◆ **Task material**:
╔══

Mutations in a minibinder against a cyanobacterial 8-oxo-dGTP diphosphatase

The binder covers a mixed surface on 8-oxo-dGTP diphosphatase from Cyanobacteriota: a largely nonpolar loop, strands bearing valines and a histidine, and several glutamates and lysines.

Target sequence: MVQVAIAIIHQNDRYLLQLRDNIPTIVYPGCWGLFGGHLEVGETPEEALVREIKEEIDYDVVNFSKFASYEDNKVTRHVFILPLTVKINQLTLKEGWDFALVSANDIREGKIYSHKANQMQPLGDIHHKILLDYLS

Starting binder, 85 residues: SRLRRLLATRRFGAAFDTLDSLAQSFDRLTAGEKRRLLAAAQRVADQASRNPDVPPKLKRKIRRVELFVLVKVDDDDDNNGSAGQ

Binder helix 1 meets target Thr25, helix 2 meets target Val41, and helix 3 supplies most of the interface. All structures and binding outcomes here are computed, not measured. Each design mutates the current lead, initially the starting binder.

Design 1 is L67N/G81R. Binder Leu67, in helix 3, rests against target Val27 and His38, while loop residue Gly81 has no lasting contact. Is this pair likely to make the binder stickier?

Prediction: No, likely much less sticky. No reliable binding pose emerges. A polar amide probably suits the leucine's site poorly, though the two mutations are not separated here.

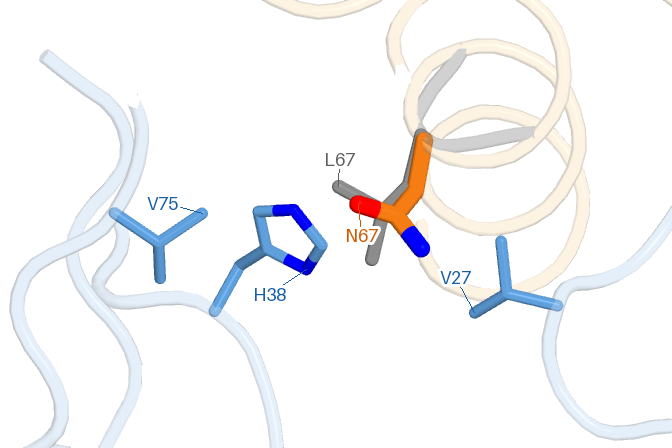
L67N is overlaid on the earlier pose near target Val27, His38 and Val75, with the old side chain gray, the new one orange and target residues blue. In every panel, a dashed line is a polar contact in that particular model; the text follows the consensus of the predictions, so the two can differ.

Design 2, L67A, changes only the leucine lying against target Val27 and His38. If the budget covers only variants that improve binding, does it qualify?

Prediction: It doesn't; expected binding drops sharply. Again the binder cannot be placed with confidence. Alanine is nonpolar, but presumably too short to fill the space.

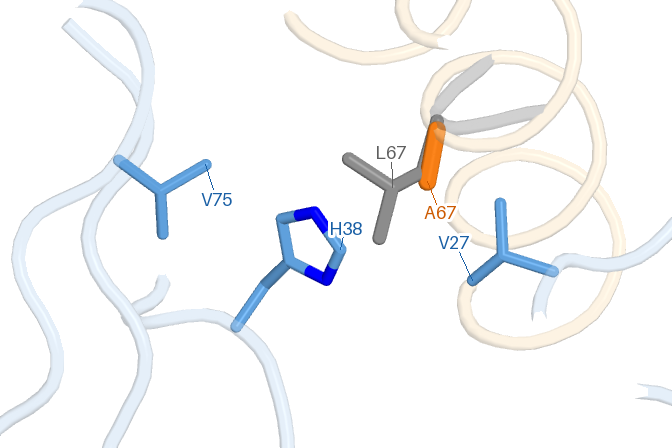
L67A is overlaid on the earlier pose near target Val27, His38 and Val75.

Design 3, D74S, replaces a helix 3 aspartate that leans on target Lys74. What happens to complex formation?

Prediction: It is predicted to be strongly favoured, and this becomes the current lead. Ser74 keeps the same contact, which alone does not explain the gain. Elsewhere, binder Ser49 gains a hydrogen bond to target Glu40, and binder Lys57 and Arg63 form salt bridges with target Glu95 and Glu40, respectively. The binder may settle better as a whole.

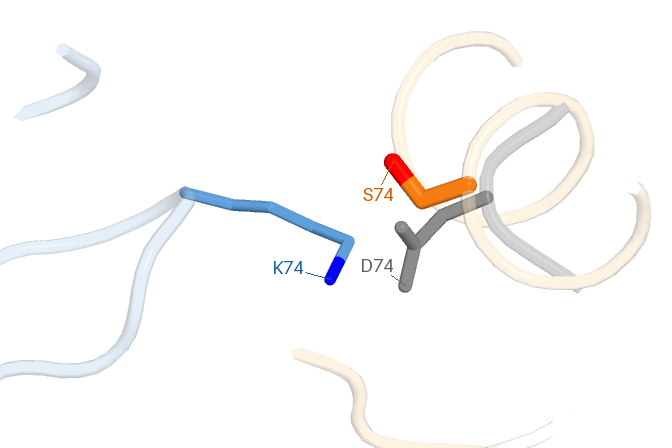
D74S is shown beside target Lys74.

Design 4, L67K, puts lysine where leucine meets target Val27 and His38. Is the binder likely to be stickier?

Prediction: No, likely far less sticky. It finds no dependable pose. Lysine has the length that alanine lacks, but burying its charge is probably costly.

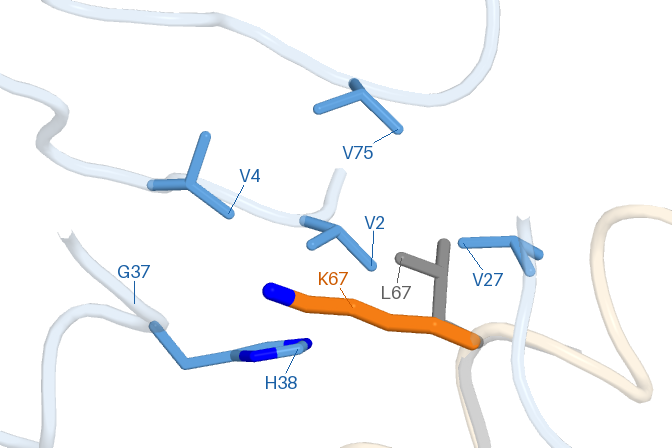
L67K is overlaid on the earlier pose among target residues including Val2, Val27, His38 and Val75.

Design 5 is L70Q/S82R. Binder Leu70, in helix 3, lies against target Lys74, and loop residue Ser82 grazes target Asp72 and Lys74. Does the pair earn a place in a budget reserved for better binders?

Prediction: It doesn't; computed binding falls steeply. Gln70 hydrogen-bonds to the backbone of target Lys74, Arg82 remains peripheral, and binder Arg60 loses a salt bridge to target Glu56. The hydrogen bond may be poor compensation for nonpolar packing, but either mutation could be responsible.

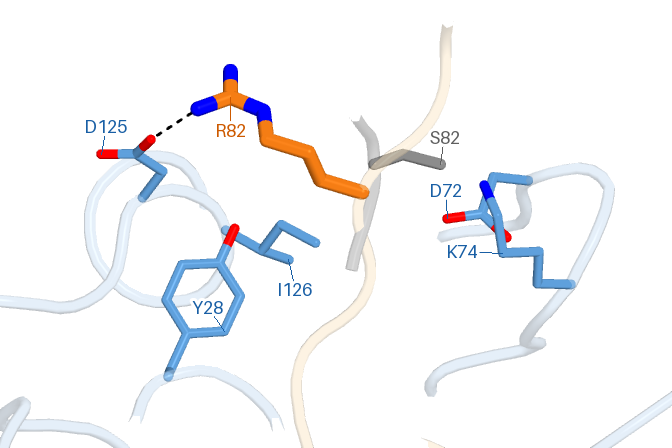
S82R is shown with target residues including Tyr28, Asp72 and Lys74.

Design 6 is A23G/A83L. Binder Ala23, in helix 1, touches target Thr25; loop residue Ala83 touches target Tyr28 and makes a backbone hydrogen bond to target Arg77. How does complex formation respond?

╚══
╔══

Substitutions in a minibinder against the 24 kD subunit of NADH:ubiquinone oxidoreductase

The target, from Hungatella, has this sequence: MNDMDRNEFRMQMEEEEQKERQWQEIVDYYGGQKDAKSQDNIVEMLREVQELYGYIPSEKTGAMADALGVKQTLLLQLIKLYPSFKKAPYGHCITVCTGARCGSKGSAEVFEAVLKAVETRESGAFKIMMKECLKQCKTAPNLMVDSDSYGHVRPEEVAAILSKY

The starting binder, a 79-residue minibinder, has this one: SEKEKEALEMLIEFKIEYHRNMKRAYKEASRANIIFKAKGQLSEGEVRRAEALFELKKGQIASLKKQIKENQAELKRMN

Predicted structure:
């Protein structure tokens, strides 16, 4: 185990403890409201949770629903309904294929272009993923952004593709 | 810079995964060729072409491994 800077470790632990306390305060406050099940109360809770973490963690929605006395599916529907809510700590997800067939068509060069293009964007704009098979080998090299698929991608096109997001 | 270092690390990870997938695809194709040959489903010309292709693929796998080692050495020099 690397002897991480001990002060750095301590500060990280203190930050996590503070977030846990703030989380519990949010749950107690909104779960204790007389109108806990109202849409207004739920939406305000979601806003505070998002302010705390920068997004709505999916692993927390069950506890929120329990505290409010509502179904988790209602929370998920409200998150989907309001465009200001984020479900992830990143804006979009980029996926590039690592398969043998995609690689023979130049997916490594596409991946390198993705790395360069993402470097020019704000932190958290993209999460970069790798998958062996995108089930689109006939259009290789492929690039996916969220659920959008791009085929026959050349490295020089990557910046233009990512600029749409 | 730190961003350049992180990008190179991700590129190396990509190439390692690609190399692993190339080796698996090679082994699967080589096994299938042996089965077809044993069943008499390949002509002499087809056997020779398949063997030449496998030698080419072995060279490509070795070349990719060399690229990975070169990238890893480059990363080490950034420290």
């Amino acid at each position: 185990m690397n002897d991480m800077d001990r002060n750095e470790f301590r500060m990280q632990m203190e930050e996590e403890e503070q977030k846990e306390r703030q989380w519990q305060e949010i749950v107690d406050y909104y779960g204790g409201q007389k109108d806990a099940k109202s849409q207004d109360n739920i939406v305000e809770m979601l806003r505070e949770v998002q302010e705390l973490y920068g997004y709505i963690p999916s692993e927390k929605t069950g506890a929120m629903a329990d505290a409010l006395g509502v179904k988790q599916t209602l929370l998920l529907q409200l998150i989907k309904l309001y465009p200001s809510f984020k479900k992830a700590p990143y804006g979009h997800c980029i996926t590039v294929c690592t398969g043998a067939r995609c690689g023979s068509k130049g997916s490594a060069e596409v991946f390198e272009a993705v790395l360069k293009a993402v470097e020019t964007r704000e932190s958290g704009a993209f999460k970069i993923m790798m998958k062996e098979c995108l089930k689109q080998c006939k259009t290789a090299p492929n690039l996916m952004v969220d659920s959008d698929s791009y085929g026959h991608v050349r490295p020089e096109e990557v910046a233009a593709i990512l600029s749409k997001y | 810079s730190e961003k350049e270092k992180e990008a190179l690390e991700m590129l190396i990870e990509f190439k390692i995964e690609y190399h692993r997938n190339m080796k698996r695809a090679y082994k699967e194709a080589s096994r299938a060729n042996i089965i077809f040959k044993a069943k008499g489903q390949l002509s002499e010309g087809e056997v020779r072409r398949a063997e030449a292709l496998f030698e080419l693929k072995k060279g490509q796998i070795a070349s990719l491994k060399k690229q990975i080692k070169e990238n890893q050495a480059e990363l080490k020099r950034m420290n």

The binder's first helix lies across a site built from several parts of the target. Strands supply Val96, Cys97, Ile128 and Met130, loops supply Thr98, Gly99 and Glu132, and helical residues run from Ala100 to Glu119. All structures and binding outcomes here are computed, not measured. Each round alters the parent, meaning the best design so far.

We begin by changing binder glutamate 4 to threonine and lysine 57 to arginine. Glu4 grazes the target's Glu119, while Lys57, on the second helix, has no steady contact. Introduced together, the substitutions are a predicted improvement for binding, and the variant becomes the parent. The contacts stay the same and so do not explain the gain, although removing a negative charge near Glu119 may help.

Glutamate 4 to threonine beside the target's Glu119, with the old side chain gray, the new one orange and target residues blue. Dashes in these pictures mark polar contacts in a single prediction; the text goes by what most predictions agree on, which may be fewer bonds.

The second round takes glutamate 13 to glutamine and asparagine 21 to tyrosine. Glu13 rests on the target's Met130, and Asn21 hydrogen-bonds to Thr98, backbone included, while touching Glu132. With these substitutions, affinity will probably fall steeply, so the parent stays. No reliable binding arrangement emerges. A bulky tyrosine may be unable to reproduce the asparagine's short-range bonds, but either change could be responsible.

╚══

◆ **Task to carry out**:
For each line in the entries that contains the string "lead", make a copy.

◆ **Exercise output**:
Binder helix 1 meets target Thr25, helix 2 meets target Val41, and helix 3 supplies most of the interface. All structures and binding outcomes here are computed, not measured. Each design mutates the current lead, initially the starting binder.
Prediction: It is predicted to be strongly favoured, and this becomes the current lead. Ser74 keeps the same contact, which alone does not explain the gain. Elsewhere, binder Ser49 gains a hydrogen bond to target Glu40, and binder Lys57 and Arg63 form salt bridges with target Glu95 and Glu40, respectively. The binder may settle better as a whole.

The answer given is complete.